Overall I think think that while markets bounced this week, I am personally not very eager to start buying the dip yet as everything is looking far from panic.
Crypto
While there were some nice intraday rotations in Bitcoin and altcoins, from a higher timeframe point of view prices stayed more or less flat this week, favouring short vol strategies for those brave enough to sell Bitcoin vol amid the Iran conflict.
On the regulatory front, the SEC and CFTC jointly classified 16 cryptocurrencies as commodities, which is structurally positive for product development and institutional access. Coinbase also received OCC trust charter approval, adding another institutional rail. On the other side, Strategy paused BTC purchases for the first time in 13 weeks, sitting on 762,099 coins at a $66,384 average cost, essentially breakeven.
Besides the two narratives in HYPE and TAO which were covered in previous posts and also slightly lost strength by now, there doesn’t seem to be much appetite for taking risk in crypto, which makes sense.
For Bitcoin, April closed as an inside month where the monthly highs and lows should bring a reaction when tested, although I’d still be surprised to see price revisiting the yearly lows.
Rest of the market
Crude oil was the week's dominant force, surging 11.9% to $111.54 with the Strait of Hormuz still at 96% reduced transits and Lloyd's refusing to insure passage. The commercial index on crude sits at 100, the maximum bullish reading from COT data, meaning commercial hedgers are positioned for sustained high prices.
Gold continued its run, up 3.6% to $4,652 with a 95.2 commercial index. The safe-haven narrative has some cracks though, as a handful of central banks have been forced to sell gold to fund wars, defend currencies, or cover energy costs. The aggregate picture is still net buying, but if oil stays elevated and more nations get squeezed, forced selling could pick up.
Last week I flagged the heavy put skew in gold and the opportunity in selling those puts. That turned out to be the right call as price rallied through the week. Silver followed, up 4.6% to $72.74 with a 98.4 commercial index.

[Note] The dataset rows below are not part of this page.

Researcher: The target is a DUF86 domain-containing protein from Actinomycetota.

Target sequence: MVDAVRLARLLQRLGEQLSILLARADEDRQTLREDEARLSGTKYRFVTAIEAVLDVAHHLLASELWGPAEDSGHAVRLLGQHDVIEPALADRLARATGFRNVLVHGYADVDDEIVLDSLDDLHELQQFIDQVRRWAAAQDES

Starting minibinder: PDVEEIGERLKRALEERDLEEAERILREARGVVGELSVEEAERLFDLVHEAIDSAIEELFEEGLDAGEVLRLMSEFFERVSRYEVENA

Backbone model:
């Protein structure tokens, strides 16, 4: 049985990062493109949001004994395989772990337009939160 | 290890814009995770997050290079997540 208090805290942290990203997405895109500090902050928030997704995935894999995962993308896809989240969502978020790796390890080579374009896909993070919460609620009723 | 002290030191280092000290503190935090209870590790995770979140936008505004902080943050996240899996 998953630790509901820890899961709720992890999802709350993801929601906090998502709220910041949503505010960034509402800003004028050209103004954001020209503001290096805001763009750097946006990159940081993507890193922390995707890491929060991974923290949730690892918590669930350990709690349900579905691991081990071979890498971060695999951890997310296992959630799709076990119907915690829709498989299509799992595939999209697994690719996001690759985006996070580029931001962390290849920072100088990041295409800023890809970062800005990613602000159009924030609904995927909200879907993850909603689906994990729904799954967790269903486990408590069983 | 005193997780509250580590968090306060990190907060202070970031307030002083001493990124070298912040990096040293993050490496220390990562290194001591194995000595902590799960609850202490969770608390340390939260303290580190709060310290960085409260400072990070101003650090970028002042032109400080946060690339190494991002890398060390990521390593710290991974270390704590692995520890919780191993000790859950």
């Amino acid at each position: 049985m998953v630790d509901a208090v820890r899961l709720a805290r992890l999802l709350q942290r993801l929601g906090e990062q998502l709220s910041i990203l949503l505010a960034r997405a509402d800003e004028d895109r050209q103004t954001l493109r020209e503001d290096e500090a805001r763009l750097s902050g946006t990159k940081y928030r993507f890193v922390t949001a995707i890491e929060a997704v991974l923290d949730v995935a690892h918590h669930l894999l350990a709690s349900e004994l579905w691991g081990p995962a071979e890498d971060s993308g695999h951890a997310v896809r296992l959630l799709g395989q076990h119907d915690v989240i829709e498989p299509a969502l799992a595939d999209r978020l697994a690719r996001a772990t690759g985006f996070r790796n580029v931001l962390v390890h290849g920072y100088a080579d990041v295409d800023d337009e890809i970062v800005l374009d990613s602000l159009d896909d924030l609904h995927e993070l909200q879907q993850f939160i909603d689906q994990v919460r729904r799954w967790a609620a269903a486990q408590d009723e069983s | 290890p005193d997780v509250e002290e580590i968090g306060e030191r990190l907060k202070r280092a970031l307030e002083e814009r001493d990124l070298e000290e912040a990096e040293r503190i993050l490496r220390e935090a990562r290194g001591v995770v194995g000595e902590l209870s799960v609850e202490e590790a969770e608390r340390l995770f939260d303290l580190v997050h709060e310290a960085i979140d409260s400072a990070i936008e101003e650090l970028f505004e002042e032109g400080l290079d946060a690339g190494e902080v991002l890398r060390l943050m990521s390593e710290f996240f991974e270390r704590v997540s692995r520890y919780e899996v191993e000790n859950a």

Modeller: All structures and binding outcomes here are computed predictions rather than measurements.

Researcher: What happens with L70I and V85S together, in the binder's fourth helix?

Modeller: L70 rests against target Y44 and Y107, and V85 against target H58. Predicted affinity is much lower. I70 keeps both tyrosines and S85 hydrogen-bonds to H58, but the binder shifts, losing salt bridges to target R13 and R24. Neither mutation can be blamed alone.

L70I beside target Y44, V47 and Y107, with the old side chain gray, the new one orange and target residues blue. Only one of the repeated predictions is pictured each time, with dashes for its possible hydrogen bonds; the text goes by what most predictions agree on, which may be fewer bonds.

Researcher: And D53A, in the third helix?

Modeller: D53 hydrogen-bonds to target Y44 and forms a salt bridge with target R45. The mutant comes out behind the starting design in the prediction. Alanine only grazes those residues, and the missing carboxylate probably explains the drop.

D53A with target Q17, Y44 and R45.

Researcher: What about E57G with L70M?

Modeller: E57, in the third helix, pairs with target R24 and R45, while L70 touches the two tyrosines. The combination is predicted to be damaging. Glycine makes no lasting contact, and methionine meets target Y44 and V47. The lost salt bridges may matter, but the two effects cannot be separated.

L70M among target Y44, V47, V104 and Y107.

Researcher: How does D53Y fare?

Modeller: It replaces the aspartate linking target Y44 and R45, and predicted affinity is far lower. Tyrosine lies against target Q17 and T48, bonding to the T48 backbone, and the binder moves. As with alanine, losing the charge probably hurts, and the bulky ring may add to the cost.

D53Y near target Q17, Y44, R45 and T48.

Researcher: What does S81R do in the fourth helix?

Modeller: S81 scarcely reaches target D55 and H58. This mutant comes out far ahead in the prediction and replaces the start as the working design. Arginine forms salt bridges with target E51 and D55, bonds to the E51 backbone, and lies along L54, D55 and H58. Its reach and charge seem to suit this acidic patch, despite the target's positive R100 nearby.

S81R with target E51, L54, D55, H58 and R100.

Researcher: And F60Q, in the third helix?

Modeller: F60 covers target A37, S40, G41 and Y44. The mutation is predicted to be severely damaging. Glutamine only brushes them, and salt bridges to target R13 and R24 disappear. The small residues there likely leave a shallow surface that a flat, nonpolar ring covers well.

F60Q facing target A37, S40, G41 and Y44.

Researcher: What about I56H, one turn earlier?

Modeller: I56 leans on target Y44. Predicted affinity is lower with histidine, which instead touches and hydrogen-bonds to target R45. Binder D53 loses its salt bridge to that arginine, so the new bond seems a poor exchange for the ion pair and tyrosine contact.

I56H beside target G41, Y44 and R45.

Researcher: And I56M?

The dollar index was flat on the week but the broader trend remains up. Large speculators are long dollar futures, which normally flags a crowded trade, but reserve currency flows, the rate differential with a cutting ECB, and the fact that $110 oil means the entire world needs more dollars to buy energy keep overriding that signal. As long as 99 to 98.5 holds on DXY, I expect dollar strength to persist.